Seria injustiça, todavia, dizer que aquele restaurante não oferecia outras “iguarias” em seu cardápio, estampado em uma lousa verde, com esporádica alteração ao longo do tempo, a não ser quanto aos preços, reajustados com desavisada frequência.

Para viabilizar a oferta de tais “iguarias”, o proprietário permitia que Chaguinha, misto de corretor de imóveis e de cozinheiro amador, preparasse alguns pratos para satisfazer a clientela, bastante enjoada da mesmice gastronômica a que se submetia.

Chaguinha elaborava especialmente os tira-gostos. Às vezes, preparava bifes de fígado bovino (sem cebola, para baratear o preço) e carne de sol, esta, produzida nas dependências do próprio estabelecimento e exposta à secagem sobre os freezeres, nos quais escorriam salmouras vermelhas e gordurosas.

Raramente, Chaguinha servia dobradinha, prato que aprendera a elaborar em visita à Fortaleza. Ele é goiano e jamais vira o mar, exceto em fotografias. Na Praia do Futuro, assustou-se com a imensidão do oceano e com a intrepidez das ondas gigantes.

O versátil Chaguinha deixou de exercer a atividade de cozinheiro naquele restaurante, depois de o proprietário negar-lhe a venda de bebidas, fiado. A dívida crescia na mesma proporção de outras tantas patrocinadas por inadimplentes fregueses. Baiano, Henrique, Alexandre e outros contumazes velhacos quase levaram o dono daquele empreendimento à falência.

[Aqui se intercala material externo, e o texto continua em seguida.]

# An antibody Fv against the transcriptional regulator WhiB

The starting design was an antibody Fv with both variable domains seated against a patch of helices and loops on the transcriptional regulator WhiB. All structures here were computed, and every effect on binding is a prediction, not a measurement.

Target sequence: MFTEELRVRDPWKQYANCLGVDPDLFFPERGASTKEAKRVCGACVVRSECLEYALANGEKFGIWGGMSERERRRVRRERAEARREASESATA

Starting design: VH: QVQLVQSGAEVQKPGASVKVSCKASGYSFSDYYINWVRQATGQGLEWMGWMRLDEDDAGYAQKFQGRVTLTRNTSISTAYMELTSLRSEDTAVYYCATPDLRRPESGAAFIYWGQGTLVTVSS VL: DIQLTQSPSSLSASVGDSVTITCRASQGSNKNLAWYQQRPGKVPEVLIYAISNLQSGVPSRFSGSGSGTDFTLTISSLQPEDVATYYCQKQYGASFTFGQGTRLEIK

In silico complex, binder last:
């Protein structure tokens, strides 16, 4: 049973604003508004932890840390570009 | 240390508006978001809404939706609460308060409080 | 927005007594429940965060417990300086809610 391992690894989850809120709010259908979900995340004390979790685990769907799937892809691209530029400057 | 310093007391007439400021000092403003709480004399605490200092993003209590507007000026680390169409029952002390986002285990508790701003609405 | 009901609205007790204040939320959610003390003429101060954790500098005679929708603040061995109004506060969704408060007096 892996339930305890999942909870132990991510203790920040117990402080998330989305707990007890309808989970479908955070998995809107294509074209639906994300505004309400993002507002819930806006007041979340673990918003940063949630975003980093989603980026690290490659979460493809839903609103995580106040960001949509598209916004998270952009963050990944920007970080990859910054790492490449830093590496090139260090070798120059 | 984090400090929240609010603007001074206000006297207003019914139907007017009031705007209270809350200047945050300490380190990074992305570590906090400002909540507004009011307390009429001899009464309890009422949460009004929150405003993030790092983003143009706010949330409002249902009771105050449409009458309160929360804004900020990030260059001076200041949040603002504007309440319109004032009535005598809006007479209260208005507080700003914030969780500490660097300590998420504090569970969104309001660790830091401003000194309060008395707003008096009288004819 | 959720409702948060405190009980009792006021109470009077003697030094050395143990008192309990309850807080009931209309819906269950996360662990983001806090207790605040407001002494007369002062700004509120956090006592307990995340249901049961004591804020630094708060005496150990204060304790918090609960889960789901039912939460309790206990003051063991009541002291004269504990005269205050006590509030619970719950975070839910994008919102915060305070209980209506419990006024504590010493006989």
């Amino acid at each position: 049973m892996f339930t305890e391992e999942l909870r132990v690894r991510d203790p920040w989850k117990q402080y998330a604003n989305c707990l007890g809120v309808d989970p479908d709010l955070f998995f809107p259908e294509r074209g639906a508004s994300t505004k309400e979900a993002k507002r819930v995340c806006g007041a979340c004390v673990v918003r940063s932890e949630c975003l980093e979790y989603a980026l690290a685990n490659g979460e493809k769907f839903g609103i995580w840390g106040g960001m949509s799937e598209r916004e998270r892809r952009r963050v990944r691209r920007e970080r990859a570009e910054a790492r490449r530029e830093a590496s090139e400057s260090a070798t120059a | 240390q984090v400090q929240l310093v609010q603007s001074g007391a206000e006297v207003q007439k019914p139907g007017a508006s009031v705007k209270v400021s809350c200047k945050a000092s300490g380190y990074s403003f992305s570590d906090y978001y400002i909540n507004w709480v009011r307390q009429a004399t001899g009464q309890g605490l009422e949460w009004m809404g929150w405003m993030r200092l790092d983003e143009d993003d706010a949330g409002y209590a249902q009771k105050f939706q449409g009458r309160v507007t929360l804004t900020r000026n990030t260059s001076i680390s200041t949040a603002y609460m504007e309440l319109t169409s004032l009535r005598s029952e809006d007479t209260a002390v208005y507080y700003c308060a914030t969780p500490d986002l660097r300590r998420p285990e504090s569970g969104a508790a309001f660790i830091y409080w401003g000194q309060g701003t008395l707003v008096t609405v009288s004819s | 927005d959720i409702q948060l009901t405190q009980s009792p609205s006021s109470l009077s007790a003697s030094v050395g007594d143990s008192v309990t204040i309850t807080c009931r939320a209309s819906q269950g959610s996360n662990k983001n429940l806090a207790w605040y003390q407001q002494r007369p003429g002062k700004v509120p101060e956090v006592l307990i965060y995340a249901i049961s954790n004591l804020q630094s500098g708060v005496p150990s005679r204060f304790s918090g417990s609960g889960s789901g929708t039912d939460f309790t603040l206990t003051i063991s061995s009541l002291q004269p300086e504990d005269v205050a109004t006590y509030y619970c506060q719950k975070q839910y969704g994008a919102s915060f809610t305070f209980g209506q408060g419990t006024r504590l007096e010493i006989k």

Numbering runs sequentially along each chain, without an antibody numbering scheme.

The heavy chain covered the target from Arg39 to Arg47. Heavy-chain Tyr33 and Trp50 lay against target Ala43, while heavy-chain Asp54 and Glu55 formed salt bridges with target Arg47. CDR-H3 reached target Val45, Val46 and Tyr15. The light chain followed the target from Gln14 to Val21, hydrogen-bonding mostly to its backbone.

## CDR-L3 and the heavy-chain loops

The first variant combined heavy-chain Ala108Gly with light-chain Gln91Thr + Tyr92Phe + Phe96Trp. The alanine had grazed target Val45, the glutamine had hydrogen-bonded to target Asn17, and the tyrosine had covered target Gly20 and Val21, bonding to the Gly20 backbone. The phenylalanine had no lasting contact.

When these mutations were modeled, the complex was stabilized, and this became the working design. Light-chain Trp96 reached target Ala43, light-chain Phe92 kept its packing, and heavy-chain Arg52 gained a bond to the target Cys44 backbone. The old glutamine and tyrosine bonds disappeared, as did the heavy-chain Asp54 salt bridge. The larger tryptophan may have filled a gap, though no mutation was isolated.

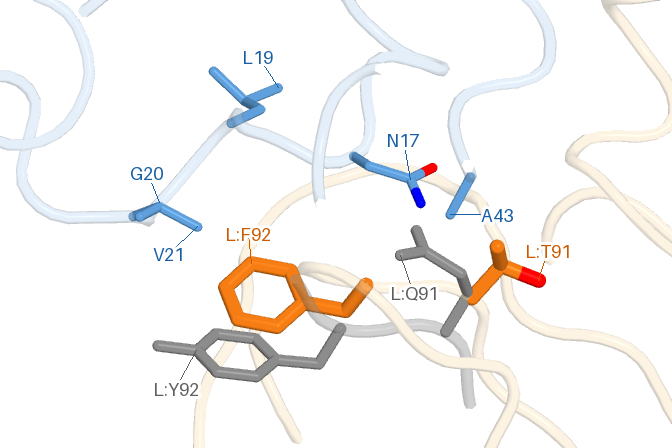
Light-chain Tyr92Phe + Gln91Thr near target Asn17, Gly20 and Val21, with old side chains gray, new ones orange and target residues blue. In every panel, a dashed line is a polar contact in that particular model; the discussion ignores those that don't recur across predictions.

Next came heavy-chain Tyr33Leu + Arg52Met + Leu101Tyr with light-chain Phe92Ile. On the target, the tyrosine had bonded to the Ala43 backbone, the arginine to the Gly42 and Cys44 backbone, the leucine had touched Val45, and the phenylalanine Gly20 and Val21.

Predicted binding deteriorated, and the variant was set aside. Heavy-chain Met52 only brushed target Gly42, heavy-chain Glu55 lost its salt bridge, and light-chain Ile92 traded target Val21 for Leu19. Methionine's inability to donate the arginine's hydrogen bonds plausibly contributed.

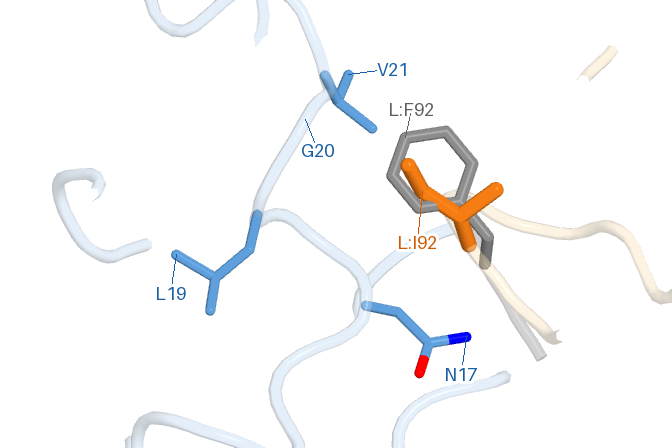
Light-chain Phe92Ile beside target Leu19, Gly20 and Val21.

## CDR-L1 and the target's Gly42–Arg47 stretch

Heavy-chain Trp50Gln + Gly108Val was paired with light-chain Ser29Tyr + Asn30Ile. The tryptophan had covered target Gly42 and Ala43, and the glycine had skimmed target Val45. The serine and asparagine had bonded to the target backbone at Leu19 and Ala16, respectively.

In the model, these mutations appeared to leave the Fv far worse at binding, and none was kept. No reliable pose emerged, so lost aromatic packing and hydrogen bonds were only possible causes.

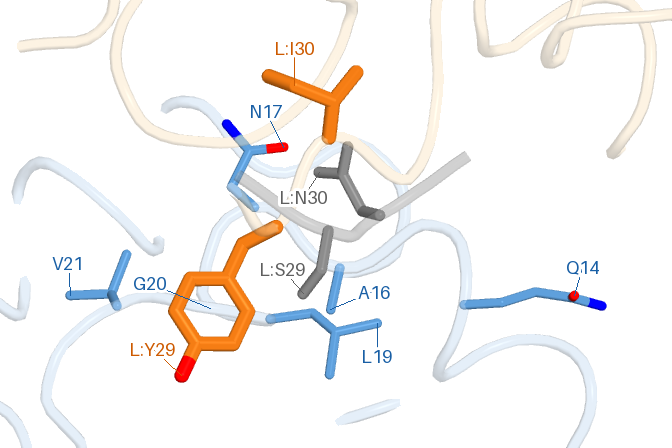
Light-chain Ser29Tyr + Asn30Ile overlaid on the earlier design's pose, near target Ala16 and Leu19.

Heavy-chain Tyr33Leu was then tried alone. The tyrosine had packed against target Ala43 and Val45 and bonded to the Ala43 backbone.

O estabelecimento a que me referi ainda existe. Pertence ao mesmo proprietário, que superou as adversidades, o calote das compras fiadas e as reclamações dos clientes. Esse senhor é um homem de bem, vitimado pela própria ingenuidade, pelo governo que o explorou com elevados impostos, e pela vida que lhe tem sido exigente e desigual.